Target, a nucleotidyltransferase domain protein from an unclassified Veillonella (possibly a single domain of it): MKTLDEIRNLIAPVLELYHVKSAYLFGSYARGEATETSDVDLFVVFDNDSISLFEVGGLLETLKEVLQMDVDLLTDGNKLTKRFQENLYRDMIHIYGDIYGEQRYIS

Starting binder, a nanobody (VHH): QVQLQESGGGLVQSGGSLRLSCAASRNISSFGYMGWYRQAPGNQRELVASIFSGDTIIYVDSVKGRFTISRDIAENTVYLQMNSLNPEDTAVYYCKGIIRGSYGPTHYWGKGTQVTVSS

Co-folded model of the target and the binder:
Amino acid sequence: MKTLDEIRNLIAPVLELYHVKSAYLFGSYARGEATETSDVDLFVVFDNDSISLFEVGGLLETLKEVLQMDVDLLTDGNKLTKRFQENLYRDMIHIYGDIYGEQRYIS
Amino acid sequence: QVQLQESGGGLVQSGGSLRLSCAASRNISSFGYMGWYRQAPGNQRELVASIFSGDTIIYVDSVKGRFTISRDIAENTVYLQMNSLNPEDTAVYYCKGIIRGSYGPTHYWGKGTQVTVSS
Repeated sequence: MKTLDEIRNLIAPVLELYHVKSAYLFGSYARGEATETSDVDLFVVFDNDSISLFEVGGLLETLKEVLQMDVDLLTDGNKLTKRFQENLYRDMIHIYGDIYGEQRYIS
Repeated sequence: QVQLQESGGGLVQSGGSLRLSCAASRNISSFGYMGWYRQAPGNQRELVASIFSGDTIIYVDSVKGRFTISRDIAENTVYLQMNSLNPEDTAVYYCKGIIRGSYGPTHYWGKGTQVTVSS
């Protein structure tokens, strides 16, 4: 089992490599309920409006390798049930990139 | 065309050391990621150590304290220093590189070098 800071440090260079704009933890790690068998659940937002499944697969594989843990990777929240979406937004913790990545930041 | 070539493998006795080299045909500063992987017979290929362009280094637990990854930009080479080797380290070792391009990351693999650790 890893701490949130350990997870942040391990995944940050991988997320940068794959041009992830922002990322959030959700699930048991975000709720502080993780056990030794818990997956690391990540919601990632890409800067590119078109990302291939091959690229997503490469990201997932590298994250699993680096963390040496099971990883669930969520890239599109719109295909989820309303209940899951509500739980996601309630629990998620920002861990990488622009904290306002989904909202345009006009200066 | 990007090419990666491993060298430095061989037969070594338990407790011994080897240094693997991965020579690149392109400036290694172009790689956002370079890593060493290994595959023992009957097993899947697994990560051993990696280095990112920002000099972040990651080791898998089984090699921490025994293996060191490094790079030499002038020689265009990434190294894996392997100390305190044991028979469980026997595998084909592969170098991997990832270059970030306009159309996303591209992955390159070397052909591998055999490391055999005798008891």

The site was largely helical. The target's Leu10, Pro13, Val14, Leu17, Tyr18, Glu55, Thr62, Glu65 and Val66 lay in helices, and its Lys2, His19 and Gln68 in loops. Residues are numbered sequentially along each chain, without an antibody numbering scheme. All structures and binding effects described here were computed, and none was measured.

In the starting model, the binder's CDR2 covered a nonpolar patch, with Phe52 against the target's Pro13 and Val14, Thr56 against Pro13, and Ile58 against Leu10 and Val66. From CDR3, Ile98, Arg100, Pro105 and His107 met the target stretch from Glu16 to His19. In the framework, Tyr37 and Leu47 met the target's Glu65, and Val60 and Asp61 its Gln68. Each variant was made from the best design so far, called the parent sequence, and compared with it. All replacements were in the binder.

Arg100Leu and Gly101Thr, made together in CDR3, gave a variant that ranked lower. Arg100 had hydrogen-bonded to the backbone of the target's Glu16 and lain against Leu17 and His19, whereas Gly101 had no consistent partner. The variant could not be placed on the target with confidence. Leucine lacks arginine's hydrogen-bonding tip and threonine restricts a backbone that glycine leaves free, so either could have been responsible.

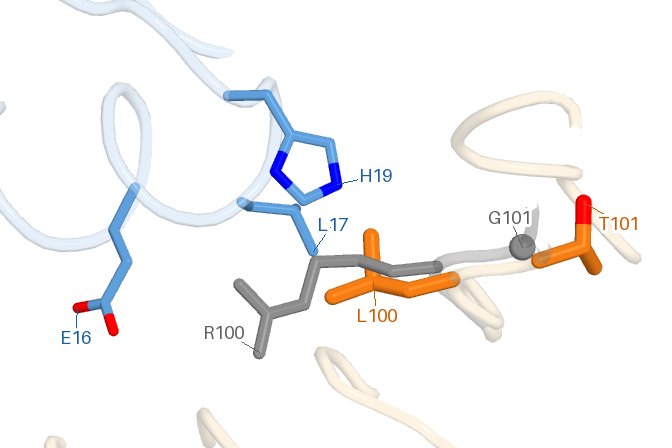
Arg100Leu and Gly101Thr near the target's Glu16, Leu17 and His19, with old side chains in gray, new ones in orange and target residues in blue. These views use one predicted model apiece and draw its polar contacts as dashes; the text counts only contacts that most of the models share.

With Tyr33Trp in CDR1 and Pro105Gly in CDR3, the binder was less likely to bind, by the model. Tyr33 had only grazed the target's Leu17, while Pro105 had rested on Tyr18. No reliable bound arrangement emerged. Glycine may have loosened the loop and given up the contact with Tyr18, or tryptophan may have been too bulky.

● ● ● ●

• ACTION ITEM:
Where a line of the records holds the word "Amino", copy that line.

• OUTPUT FOR THIS EXERCISE:
Amino acid sequence: MKTLDEIRNLIAPVLELYHVKSAYLFGSYARGEATETSDVDLFVVFDNDSISLFEVGGLLETLKEVLQMDVDLLTDGNKLTKRFQENLYRDMIHIYGDIYGEQRYIS
Amino acid sequence: QVQLQESGGGLVQSGGSLRLSCAASRNISSFGYMGWYRQAPGNQRELVASIFSGDTIIYVDSVKGRFTISRDIAENTVYLQMNSLNPEDTAVYYCKGIIRGSYGPTHYWGKGTQVTVSS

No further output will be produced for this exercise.